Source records

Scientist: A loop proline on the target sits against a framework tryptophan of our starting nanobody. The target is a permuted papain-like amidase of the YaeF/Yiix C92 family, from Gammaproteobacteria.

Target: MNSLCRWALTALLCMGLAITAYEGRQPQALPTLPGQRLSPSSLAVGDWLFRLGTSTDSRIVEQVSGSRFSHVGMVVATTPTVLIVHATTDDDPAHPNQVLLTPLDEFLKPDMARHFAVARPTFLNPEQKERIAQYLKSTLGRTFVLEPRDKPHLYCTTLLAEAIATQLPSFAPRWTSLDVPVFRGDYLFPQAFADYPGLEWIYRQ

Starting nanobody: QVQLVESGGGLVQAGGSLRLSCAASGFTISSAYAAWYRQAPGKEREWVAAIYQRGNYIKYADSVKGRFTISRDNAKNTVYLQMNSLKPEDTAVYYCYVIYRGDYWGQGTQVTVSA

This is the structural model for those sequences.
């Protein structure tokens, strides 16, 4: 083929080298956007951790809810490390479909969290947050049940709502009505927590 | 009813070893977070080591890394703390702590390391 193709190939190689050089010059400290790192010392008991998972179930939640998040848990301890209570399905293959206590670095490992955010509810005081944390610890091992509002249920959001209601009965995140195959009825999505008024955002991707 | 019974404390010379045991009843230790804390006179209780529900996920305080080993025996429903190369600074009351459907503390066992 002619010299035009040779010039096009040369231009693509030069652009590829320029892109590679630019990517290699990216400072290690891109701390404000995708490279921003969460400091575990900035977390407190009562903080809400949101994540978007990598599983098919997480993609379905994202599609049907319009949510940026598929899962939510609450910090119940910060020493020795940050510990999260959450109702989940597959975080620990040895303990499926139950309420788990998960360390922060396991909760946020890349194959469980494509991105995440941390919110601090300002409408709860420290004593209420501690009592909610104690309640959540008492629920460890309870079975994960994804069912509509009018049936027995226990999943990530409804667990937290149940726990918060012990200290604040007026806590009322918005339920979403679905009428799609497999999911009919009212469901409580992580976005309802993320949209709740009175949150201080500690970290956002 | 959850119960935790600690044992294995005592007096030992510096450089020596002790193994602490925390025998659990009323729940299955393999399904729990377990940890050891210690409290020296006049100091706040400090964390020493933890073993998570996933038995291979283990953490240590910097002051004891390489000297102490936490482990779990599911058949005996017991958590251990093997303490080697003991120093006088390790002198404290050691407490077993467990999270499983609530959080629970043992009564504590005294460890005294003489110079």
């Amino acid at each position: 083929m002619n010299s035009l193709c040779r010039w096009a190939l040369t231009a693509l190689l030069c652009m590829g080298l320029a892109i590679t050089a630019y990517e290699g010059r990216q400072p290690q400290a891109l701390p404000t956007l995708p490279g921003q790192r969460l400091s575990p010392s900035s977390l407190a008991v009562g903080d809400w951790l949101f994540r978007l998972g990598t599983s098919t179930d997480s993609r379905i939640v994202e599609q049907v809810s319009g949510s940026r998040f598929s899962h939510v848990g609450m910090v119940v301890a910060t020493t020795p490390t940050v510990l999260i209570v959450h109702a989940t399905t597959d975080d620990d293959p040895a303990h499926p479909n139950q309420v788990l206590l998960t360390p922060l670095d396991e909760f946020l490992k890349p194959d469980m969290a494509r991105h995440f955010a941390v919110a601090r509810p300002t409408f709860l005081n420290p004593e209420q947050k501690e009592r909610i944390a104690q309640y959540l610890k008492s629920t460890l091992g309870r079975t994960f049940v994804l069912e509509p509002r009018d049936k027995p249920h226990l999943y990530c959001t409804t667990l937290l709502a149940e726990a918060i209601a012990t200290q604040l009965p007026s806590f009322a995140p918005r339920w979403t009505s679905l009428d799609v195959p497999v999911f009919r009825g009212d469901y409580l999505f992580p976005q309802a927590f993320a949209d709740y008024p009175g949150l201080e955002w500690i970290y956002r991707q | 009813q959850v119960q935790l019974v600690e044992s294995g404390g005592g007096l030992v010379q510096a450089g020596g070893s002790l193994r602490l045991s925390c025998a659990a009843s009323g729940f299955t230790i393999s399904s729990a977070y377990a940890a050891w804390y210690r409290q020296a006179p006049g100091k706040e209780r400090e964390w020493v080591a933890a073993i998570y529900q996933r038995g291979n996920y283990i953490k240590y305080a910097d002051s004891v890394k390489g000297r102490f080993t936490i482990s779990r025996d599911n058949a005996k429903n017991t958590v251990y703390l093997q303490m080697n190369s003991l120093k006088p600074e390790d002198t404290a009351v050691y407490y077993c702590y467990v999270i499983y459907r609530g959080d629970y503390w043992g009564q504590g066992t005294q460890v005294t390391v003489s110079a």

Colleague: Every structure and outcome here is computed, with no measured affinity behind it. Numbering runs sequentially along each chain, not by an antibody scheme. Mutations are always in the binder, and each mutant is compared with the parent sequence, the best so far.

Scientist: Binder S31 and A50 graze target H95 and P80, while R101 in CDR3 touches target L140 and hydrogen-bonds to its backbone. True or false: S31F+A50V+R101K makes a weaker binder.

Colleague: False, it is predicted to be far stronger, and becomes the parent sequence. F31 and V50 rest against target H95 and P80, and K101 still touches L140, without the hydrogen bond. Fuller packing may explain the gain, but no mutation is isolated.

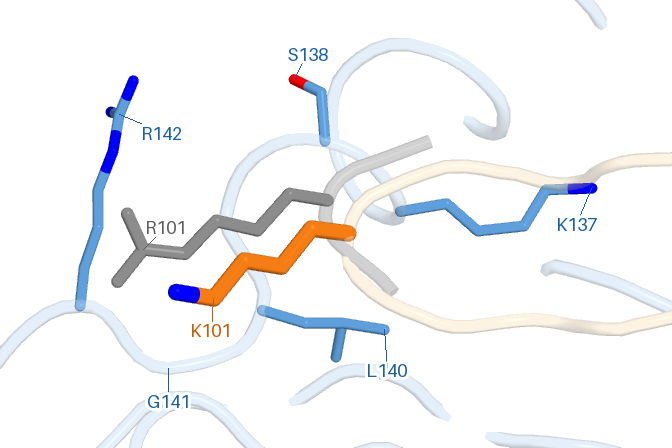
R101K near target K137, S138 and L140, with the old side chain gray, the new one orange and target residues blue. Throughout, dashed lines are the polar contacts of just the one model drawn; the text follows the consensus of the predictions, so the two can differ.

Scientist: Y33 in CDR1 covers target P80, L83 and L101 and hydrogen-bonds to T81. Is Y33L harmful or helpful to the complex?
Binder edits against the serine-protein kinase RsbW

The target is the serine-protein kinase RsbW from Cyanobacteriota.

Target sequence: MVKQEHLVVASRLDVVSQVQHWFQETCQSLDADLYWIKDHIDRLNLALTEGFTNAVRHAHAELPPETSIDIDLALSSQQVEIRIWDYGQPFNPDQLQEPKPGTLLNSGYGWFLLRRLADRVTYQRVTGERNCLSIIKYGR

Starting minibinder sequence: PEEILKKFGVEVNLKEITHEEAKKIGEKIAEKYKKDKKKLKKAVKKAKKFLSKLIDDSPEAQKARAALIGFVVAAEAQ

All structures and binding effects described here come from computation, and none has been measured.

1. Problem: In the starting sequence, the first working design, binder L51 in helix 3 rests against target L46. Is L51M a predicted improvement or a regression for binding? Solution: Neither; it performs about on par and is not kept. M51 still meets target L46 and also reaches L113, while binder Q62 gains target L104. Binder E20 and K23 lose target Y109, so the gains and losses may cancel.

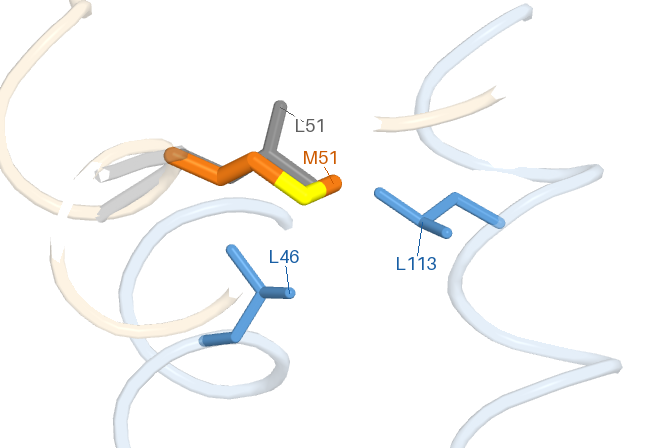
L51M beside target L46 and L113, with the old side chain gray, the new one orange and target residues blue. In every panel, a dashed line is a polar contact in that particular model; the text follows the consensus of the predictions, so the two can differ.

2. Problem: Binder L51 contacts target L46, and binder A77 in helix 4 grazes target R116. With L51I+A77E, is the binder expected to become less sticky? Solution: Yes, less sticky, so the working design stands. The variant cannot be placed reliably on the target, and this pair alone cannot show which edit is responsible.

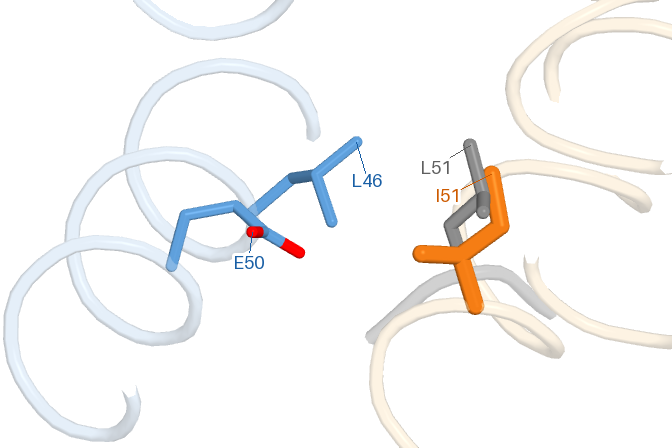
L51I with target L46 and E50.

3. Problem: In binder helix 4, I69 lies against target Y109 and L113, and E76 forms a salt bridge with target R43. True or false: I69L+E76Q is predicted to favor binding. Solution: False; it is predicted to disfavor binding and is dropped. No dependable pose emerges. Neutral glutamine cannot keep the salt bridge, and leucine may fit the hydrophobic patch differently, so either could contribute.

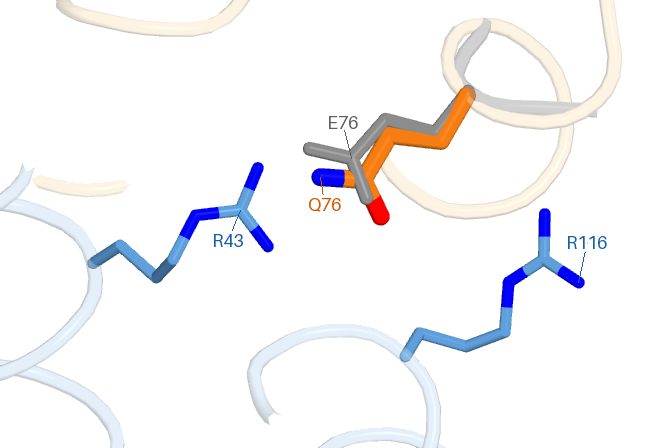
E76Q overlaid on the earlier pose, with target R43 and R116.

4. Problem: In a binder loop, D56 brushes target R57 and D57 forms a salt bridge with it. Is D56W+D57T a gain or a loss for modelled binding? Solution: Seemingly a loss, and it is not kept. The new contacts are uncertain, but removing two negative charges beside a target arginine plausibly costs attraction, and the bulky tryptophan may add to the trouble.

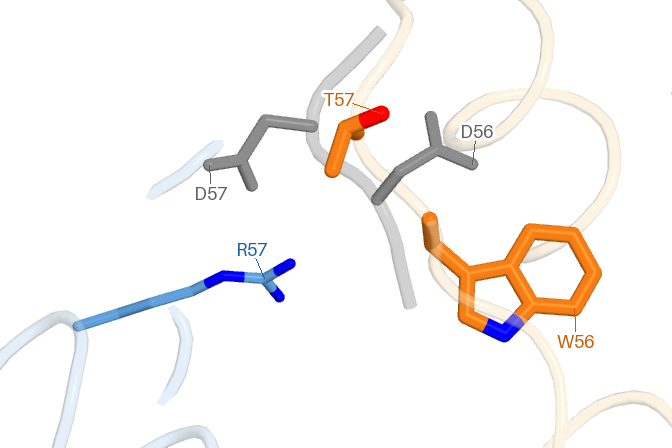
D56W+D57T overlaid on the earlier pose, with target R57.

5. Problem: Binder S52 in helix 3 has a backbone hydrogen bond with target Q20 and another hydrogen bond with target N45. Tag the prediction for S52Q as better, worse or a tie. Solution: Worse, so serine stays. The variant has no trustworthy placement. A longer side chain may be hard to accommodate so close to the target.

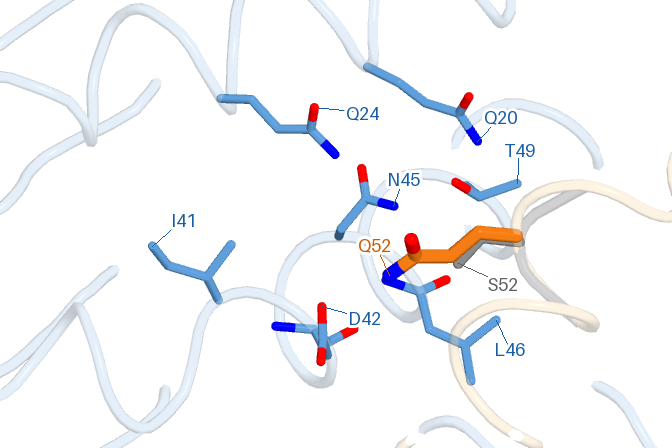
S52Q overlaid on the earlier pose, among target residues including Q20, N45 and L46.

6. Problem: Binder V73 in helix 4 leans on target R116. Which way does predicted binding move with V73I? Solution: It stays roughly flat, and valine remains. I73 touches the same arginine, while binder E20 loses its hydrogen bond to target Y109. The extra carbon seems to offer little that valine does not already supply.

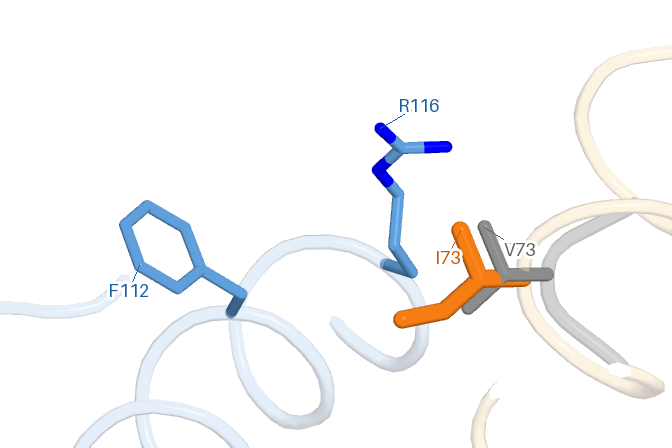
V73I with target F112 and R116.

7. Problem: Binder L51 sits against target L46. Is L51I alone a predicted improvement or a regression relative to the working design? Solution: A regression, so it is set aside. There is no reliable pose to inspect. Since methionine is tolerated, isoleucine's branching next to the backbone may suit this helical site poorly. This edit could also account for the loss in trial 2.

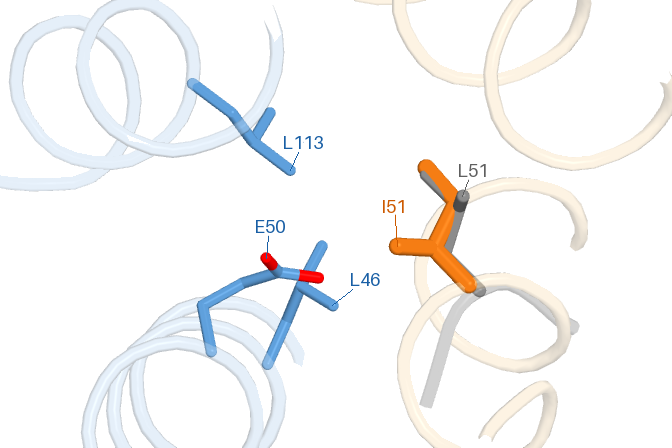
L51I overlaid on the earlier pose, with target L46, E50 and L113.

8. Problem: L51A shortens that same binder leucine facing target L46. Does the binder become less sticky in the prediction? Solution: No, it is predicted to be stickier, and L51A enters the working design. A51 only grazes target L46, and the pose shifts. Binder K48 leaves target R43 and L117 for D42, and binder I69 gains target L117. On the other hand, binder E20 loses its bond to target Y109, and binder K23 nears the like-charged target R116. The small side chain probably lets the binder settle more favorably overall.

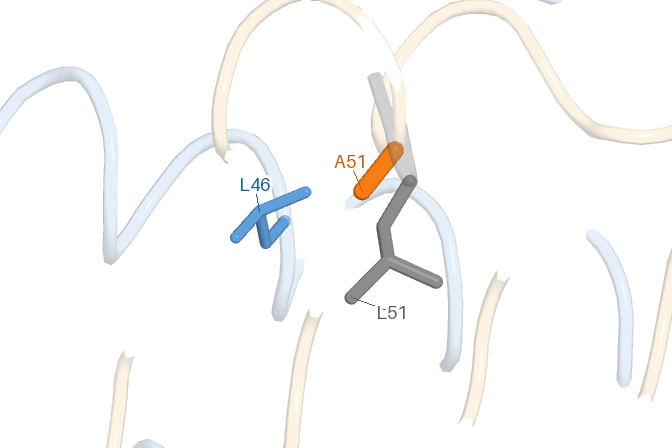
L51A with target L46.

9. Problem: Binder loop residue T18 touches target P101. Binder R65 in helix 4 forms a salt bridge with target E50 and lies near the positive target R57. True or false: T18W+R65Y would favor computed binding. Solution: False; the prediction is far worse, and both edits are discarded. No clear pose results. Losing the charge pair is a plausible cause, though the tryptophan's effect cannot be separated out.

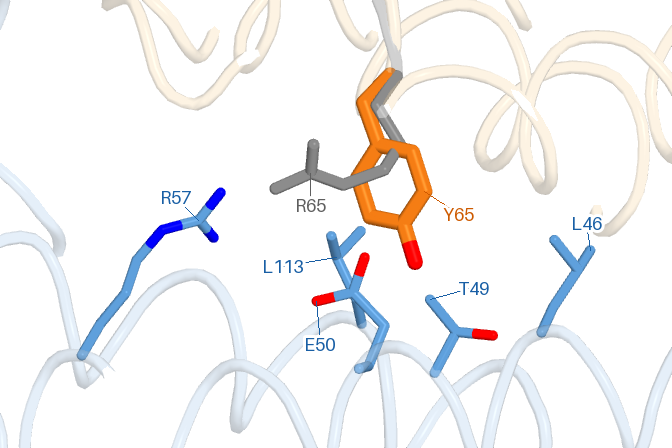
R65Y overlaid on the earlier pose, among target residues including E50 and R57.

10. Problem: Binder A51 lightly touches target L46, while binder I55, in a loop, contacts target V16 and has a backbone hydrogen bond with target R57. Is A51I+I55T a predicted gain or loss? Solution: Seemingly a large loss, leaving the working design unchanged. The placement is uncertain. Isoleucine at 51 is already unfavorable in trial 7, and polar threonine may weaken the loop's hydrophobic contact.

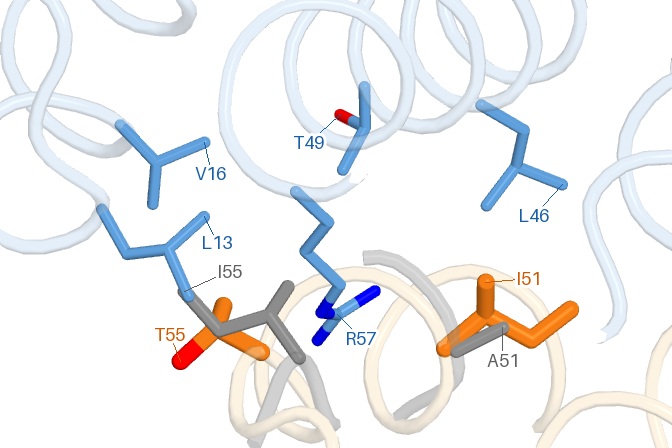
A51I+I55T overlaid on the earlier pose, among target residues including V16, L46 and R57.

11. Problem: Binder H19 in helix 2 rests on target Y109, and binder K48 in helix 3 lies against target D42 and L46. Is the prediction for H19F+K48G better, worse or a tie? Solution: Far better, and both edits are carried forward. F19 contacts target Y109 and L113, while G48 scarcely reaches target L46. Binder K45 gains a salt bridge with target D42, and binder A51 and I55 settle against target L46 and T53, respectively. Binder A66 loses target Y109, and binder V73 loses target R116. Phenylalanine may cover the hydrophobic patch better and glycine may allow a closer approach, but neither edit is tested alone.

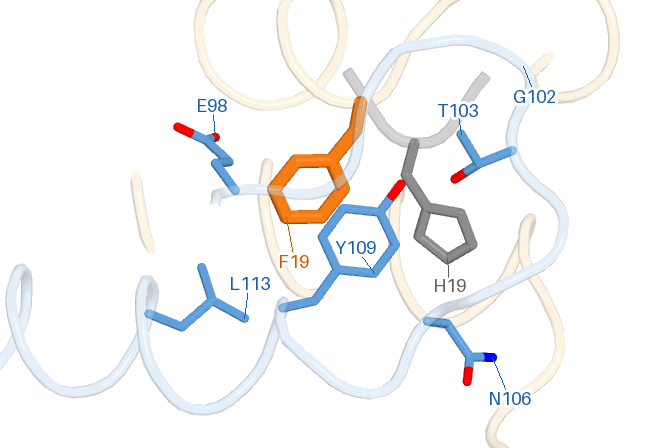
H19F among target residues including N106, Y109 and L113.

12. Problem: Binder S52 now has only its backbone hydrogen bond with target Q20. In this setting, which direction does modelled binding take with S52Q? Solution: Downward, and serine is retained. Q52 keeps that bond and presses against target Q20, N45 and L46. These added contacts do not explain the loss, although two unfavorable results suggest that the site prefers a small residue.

What you should do:
Lines above that have "RsbW": copy each of them.

Reply:
Binder edits against the serine-protein kinase RsbW
The target is the serine-protein kinase RsbW from Cyanobacteriota.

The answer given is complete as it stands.